Abstraction and decomposition

Welcome to Program Design!

In this chapter, we are going to look at the two most important "mental tools" a computer scientist uses: Abstraction and Decomposition. Don't let the big words scare you! At their heart, these are just fancy names for things you already do every day to solve problems. By the end of these notes, you’ll see how these techniques turn a "mission impossible" coding project into a set of easy, bite-sized tasks.

1. Abstraction: Focusing on What Matters

Imagine you are looking at a map of a city to find a bus stop. Does that map show every single blade of grass? Does it show the color of everyone’s front door? Of course not! If it did, the map would be too cluttered to read.
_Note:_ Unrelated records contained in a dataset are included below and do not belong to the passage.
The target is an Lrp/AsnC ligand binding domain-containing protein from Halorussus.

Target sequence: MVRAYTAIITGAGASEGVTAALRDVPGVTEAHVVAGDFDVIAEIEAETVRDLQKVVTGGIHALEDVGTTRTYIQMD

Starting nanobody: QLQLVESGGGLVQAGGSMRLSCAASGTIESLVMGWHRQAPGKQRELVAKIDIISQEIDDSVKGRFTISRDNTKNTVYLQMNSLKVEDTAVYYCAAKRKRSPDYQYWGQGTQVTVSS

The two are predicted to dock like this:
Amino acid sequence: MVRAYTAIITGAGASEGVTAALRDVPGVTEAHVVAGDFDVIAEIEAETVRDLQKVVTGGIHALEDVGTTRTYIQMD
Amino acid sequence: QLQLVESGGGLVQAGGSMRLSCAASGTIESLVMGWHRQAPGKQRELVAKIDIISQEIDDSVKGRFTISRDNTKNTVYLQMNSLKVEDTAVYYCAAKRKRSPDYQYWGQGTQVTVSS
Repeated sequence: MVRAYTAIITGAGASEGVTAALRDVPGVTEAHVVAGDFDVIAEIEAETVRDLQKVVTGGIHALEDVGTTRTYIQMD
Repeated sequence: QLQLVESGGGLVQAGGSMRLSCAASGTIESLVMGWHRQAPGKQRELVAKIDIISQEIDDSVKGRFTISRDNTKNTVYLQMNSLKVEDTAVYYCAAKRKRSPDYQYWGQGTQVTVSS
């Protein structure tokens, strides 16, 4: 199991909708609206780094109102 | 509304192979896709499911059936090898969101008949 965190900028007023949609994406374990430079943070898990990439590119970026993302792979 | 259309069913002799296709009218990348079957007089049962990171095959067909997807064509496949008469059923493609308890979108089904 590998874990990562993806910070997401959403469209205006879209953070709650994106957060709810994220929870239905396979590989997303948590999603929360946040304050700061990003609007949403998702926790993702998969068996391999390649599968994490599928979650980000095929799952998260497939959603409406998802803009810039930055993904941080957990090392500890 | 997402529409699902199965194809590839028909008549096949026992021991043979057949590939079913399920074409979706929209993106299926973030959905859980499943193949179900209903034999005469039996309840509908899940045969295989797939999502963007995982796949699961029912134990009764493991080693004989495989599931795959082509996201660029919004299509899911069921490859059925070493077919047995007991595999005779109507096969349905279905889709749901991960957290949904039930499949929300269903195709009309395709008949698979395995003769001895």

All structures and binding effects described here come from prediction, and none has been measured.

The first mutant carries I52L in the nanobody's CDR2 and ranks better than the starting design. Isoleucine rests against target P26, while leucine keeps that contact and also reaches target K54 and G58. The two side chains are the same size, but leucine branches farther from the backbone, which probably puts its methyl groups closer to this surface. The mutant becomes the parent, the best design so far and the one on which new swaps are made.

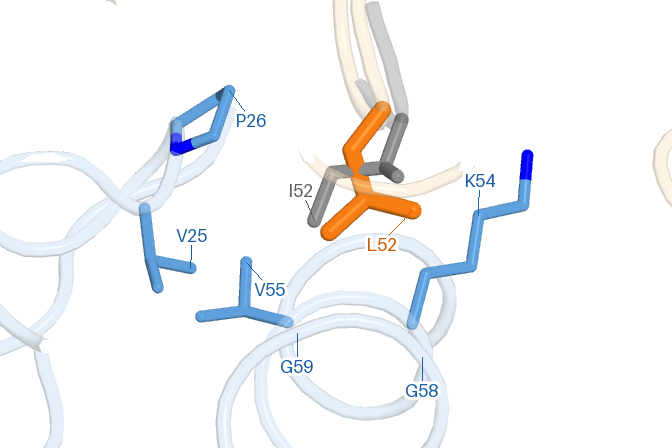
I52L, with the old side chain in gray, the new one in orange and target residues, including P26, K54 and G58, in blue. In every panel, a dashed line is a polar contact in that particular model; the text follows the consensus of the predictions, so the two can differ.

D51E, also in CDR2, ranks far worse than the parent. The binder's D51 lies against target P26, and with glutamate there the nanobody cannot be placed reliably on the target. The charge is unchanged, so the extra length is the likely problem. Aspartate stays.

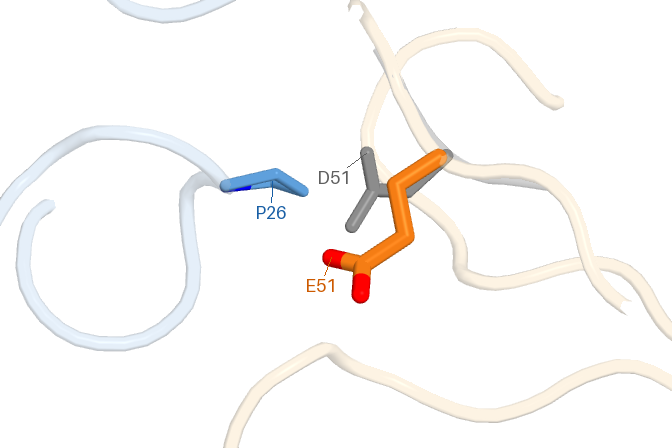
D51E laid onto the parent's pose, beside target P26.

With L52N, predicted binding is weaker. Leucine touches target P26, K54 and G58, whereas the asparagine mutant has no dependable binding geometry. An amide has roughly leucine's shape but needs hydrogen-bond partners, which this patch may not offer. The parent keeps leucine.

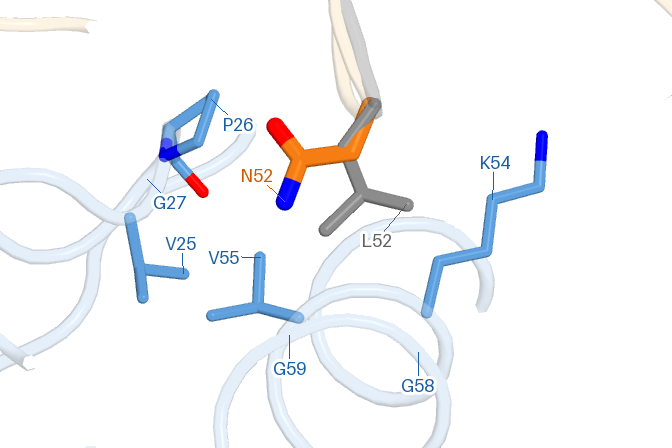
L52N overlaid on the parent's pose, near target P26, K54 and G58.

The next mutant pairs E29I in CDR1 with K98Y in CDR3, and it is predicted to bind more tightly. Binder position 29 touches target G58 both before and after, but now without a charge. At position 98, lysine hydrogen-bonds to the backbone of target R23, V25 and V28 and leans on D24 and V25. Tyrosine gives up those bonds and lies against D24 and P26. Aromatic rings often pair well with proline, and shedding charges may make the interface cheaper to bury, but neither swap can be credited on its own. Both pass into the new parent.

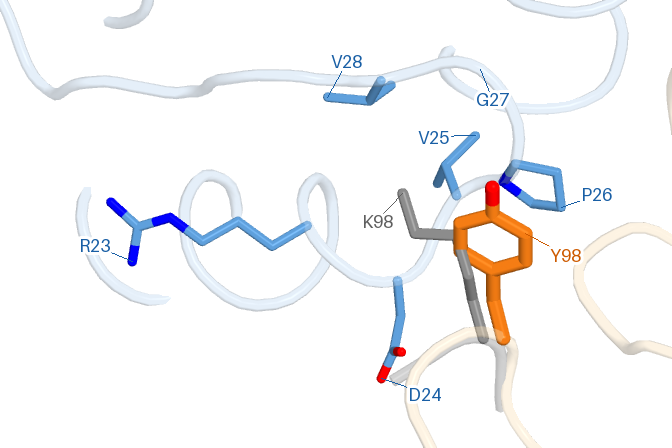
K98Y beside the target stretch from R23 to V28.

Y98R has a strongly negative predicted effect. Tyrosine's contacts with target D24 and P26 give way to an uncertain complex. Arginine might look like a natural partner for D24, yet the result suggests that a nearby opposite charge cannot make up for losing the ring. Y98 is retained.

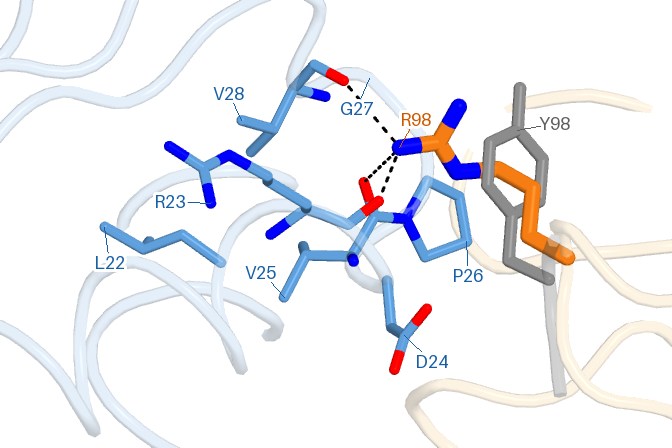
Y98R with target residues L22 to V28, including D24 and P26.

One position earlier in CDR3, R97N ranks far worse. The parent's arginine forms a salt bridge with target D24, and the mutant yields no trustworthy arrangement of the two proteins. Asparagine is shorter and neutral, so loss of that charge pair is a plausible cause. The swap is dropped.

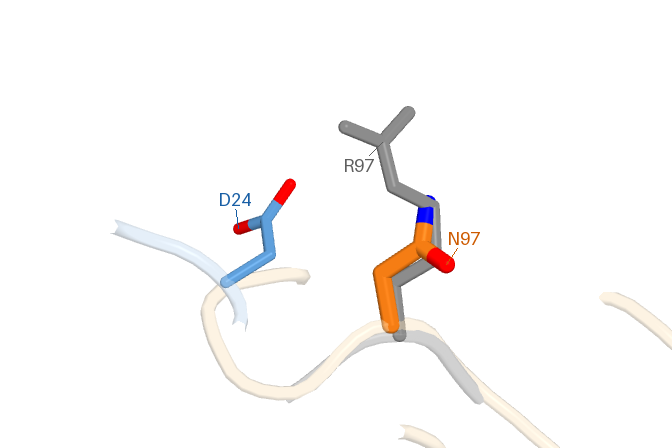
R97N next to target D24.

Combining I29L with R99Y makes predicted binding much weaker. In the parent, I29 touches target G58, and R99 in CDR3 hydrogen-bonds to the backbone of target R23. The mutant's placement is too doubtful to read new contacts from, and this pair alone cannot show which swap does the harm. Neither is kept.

Abstraction is the process of removing or hiding unnecessary details from a problem so that you can focus on the important parts. In computer science, we use abstraction to reduce complexity and make it easier to design a solution.

Real-World Analogy: Driving a Car

When you drive a car, you use abstraction. You interact with a steering wheel, pedals, and a gear stick. You do not need to know exactly how the pistons move in the engine or how the fuel injection system works to get to the grocery store. Those details are "abstracted away" because they aren't necessary for the task of driving.

Why is Abstraction Important?

1. Simplifies the Problem: It makes the core logic easier to see.
2. Saves Time: You don't waste energy on details that don't affect the outcome.
3. Better Design: It allows you to create models (like a weather map or a flight simulator) that actually work.

Did you know? The famous London Underground (Tube) map is a classic example of abstraction. It doesn't show the actual distances or curves of the tracks; it only shows the connections between stations because that's all a passenger needs to know!

Quick Review: Abstraction

• Definition: Hiding unnecessary detail.
• Goal: To simplify the problem.
• Example: A car dashboard or a simplified map.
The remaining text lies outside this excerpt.